▸ **PROBLEM REQUIREMENTS**:
Using the data below, copy every line that contains the word "regulator".

Records drawn from a dataset
# # # #
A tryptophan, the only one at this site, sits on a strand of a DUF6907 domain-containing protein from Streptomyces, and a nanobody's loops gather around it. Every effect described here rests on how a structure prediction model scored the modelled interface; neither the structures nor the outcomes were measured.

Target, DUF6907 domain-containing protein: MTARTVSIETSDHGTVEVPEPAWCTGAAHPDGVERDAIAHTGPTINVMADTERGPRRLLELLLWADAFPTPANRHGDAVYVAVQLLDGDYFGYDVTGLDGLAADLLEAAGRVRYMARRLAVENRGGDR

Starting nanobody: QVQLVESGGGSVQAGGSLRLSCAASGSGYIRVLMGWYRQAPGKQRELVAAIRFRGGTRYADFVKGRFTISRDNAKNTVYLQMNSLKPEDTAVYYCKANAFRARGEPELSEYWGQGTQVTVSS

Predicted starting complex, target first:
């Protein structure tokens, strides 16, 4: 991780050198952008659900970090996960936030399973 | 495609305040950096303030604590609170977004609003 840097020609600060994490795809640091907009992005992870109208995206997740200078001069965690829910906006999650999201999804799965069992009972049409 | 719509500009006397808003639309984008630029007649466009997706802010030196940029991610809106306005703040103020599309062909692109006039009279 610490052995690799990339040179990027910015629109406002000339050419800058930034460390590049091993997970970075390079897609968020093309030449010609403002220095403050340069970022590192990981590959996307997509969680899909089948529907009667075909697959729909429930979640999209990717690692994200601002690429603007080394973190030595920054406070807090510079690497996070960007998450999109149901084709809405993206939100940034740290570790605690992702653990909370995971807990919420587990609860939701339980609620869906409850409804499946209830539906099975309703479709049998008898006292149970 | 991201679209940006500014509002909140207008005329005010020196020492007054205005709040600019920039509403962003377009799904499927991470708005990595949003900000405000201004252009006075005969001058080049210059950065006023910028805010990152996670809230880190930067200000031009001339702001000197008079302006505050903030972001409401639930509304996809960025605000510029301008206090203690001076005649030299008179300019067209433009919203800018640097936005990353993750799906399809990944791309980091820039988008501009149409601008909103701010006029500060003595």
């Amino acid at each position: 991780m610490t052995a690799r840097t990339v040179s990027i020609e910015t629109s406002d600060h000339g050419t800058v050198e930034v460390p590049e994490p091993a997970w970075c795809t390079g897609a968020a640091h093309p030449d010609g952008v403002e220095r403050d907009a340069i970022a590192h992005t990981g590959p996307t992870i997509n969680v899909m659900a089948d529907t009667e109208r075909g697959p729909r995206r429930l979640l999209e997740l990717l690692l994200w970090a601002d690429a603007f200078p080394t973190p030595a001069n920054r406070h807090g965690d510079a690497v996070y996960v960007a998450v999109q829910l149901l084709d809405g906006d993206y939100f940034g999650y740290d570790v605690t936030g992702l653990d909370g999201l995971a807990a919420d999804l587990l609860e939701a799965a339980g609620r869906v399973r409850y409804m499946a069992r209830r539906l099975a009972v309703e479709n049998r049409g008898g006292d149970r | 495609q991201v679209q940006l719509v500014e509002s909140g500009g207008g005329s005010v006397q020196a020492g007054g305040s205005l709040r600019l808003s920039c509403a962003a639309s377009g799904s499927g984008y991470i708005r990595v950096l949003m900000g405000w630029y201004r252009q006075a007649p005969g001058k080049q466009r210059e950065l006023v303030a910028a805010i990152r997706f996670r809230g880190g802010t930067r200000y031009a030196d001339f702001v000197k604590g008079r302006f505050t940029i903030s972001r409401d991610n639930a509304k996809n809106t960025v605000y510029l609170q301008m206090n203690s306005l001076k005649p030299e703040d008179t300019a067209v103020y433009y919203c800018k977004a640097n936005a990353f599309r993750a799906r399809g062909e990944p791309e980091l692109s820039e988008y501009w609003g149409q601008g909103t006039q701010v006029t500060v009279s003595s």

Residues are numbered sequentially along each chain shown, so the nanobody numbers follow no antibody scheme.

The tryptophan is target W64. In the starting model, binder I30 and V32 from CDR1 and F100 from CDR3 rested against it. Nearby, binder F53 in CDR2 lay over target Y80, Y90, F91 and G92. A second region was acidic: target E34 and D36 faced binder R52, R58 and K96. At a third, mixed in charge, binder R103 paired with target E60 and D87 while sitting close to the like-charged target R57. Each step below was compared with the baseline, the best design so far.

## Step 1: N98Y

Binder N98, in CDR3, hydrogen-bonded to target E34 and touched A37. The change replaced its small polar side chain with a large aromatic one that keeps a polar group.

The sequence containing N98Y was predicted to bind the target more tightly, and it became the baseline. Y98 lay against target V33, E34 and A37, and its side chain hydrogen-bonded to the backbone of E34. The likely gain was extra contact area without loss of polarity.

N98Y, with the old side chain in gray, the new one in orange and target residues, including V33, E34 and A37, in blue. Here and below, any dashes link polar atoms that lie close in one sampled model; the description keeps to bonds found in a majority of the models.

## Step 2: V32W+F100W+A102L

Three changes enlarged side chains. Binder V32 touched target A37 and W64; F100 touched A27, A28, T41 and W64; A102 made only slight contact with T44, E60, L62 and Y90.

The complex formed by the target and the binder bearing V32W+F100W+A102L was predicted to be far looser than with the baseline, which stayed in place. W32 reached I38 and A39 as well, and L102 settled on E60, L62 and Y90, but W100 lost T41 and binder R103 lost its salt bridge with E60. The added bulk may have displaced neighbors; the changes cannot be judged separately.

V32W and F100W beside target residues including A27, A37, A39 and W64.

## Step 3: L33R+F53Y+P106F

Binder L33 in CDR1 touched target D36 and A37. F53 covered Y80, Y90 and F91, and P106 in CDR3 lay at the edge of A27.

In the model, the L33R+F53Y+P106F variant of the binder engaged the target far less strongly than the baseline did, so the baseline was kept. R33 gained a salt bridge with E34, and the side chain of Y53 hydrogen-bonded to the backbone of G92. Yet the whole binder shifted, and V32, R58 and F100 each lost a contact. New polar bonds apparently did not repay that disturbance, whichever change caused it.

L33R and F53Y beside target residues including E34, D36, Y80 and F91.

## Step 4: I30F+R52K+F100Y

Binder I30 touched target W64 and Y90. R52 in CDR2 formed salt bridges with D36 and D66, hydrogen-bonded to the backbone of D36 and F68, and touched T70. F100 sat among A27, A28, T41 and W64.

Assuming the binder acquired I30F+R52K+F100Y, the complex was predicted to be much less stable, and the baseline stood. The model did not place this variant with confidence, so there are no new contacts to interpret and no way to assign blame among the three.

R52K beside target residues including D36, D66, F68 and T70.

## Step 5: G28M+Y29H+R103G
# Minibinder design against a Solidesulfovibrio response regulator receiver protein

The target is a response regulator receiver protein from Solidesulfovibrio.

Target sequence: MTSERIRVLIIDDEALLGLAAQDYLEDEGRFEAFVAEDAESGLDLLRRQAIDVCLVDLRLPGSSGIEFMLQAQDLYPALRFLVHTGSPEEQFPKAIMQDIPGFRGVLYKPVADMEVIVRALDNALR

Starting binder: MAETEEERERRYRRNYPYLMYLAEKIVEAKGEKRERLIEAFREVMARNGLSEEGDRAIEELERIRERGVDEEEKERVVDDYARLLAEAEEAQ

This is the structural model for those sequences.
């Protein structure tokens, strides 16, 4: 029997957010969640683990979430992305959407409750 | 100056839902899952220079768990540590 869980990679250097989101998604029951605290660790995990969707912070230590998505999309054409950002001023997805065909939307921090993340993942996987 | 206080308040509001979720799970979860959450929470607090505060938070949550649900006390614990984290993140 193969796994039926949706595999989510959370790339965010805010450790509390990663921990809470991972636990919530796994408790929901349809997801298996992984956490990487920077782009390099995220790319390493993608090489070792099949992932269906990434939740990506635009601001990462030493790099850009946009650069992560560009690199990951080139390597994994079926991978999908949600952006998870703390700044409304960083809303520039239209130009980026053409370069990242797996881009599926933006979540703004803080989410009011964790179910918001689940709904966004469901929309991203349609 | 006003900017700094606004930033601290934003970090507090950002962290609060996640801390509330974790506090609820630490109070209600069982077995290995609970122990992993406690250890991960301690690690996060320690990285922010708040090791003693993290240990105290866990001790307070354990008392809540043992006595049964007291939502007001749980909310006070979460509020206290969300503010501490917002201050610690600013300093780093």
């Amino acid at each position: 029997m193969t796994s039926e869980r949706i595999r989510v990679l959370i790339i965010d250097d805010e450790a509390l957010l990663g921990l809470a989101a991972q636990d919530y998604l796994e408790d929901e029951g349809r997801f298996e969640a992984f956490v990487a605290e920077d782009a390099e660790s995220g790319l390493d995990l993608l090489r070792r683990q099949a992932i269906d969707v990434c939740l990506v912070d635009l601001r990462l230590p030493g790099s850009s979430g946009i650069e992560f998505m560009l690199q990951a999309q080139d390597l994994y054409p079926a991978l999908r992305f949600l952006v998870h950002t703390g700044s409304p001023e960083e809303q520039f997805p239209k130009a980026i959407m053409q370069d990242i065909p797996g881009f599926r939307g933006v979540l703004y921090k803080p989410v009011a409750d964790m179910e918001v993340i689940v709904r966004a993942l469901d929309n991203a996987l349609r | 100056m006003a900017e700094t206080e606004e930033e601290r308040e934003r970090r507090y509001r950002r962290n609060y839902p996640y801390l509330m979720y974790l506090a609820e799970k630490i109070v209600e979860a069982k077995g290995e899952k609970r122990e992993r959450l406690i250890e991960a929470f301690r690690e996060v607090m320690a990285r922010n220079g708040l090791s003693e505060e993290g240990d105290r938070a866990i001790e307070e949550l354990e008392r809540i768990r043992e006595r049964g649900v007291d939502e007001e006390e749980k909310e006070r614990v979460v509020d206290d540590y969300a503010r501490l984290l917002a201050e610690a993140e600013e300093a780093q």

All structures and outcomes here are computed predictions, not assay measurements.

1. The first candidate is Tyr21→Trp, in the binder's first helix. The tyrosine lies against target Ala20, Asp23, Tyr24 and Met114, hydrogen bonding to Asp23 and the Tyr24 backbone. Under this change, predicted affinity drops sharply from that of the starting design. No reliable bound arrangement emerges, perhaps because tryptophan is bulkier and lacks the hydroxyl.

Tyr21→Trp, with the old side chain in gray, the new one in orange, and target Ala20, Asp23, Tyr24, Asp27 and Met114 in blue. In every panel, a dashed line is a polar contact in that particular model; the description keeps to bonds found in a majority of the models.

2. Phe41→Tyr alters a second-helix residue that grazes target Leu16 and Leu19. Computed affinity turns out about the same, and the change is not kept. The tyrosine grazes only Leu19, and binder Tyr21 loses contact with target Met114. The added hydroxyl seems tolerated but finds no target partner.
# # # #
▸ **TASK RESPONSE**:
# Minibinder design against a Solidesulfovibrio response regulator receiver protein
The target is a response regulator receiver protein from Solidesulfovibrio.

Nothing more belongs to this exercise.